= Island studies =

Interdisciplinary field of study

Island studies, also known as nissology, is an interdisciplinary academic field devoted to analyzing islands. Island studies examines the relationship between islands and islanders.

==History==

The International Small Island Studies Association hosted the first Island Studies Conference in 1986 at Vancouver Island. Small Islands Information Network became one of the first places for researchers of island studies to connect. Nissologists examine the relationship between islands and geographic isolation and climate change. In the mid-1980s, island studies started developing as an independent academic field. In 1992, nissologists met at the University of Prince Edward Island at the newly established Institute of Island Studies to discuss islands.

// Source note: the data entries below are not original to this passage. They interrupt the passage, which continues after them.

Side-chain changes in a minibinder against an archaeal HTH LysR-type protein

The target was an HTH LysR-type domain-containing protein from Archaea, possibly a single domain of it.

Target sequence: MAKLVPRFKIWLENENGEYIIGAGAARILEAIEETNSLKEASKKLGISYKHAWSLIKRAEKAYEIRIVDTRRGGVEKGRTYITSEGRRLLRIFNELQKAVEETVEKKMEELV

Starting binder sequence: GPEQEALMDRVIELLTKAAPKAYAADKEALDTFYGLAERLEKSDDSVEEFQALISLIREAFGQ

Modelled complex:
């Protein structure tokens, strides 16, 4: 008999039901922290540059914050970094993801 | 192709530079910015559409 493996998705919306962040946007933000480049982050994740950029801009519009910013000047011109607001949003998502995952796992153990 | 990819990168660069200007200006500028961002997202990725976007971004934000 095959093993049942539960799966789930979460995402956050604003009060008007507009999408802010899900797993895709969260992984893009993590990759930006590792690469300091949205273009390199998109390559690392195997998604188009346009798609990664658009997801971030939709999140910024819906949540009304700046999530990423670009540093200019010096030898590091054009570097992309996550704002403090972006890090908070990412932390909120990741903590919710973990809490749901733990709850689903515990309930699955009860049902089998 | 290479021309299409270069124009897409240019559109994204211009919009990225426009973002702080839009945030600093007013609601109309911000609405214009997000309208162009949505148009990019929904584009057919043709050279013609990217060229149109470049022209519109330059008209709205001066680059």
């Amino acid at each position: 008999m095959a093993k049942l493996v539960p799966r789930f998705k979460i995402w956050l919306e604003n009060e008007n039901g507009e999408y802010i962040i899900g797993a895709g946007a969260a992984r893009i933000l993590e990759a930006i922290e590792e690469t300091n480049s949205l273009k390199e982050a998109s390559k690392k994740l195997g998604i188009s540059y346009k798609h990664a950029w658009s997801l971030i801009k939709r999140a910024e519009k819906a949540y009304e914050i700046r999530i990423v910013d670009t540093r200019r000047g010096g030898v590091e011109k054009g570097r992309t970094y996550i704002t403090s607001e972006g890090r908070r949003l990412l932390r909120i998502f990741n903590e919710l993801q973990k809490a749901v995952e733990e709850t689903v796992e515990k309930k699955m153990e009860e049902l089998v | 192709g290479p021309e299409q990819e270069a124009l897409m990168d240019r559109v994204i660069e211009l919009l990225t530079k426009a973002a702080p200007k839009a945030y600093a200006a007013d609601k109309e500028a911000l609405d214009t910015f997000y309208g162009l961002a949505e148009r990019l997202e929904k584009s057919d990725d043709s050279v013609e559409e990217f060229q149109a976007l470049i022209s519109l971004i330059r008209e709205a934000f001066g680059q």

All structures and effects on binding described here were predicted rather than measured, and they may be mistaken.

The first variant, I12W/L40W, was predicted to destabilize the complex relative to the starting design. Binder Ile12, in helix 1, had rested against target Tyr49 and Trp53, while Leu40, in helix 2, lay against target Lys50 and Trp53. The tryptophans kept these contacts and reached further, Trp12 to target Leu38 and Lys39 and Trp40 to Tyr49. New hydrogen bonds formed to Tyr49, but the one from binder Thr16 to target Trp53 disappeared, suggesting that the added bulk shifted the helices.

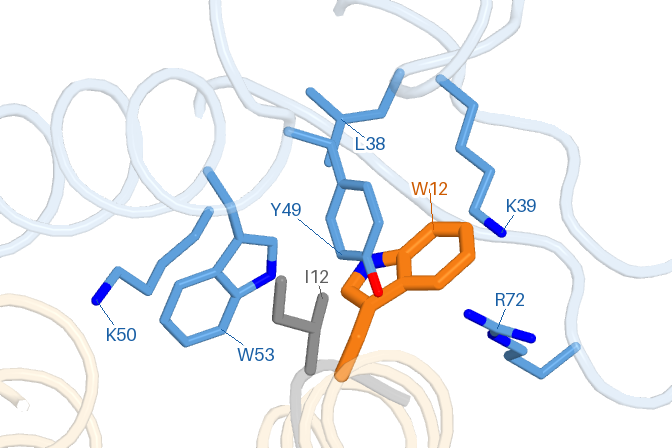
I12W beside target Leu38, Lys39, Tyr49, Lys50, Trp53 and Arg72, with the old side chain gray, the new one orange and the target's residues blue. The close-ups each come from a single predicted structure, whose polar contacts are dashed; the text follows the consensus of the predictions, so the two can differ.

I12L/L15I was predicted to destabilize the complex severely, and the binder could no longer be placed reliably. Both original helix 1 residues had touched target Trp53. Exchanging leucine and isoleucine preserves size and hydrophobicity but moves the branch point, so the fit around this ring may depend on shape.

Island studies includes sociology, geology, history, political science, and philosophy. This subject looks at the diversity and dynamic nature of islands and islanders.

== Programs ==
- Master of Arts in Island Studies is offered at the University of Prince Edward Island in Canada. The program has three streams, International Relations (Island Studies) and Island Public Policy, Island Tourism, and Sustainable Island Communities. Island Studies is also a minor at the University of Prince Edward Island.
- Master of Literature in Island Studies is a program at the University of the Highlands and Islands. The program is managed by the Institute for Northern Studies at the university.

== Institutions ==
- The Institute of Island Studies and the Island Studies Press located at the University of Prince Edward Island. Dr. Laurie Brinklow is the chair of the Institute of Island Studies.
- UNESCO Chair in Island Studies and Sustainability is located at the University of Prince Edward Island. It is a partnership between the University of Prince Edward Island, the University of Malta, and UNESCO. Dr. Jean Mitchell is the current chair of the UNESCO Chair in Island Studies and Sustainability. The chair was launched in 2016 with Dr. James Randall, and Dr. Godfrey Baldacchino as co-chairs.
- Center for Pacific Islands Studies at the University of Hawaiʻi is a center for island studies with a specialization in Pacific Islands. It publishes a journal called The Contemporary Pacific.
- Island Institute was established in 1983 by Peter Ralston and Philip Conkling in Maine to study the islands in the state.
- The International Scientific Council for Island Development was established in 1989 with support from UNESCO. It is based and registered in France.
- The OPRI Centre for Island Studies is managed by the Ocean Policy Research Institute in Japan.
- The Scottish Centre for Island Studies based in the University of the West of Scotland.

== Journals ==
- The Island Studies Press has been publishing the Island Studies Journal since 2006.
- Shima is a journal published by the Southern Cross University. It was established by Phil Hayward.
- International Journal of Island Affairs was a journal that was published from 1992 to 2012 by the International Scientific Council for Island Development.
- World Environment and Island Studies is a journal published by the World Association for Island Studies and World Environment and Island Institute, Jeju National University in South Korea.

== Conferences ==
- The International Small Island Studies Association holds conferences on topics related to Island Studies around the world.
- Small Island Cultures Research Initiative was established in 2004 to develop research ties between researchers working on small island based communities. It was founded by Danny Long and Philip Hayward.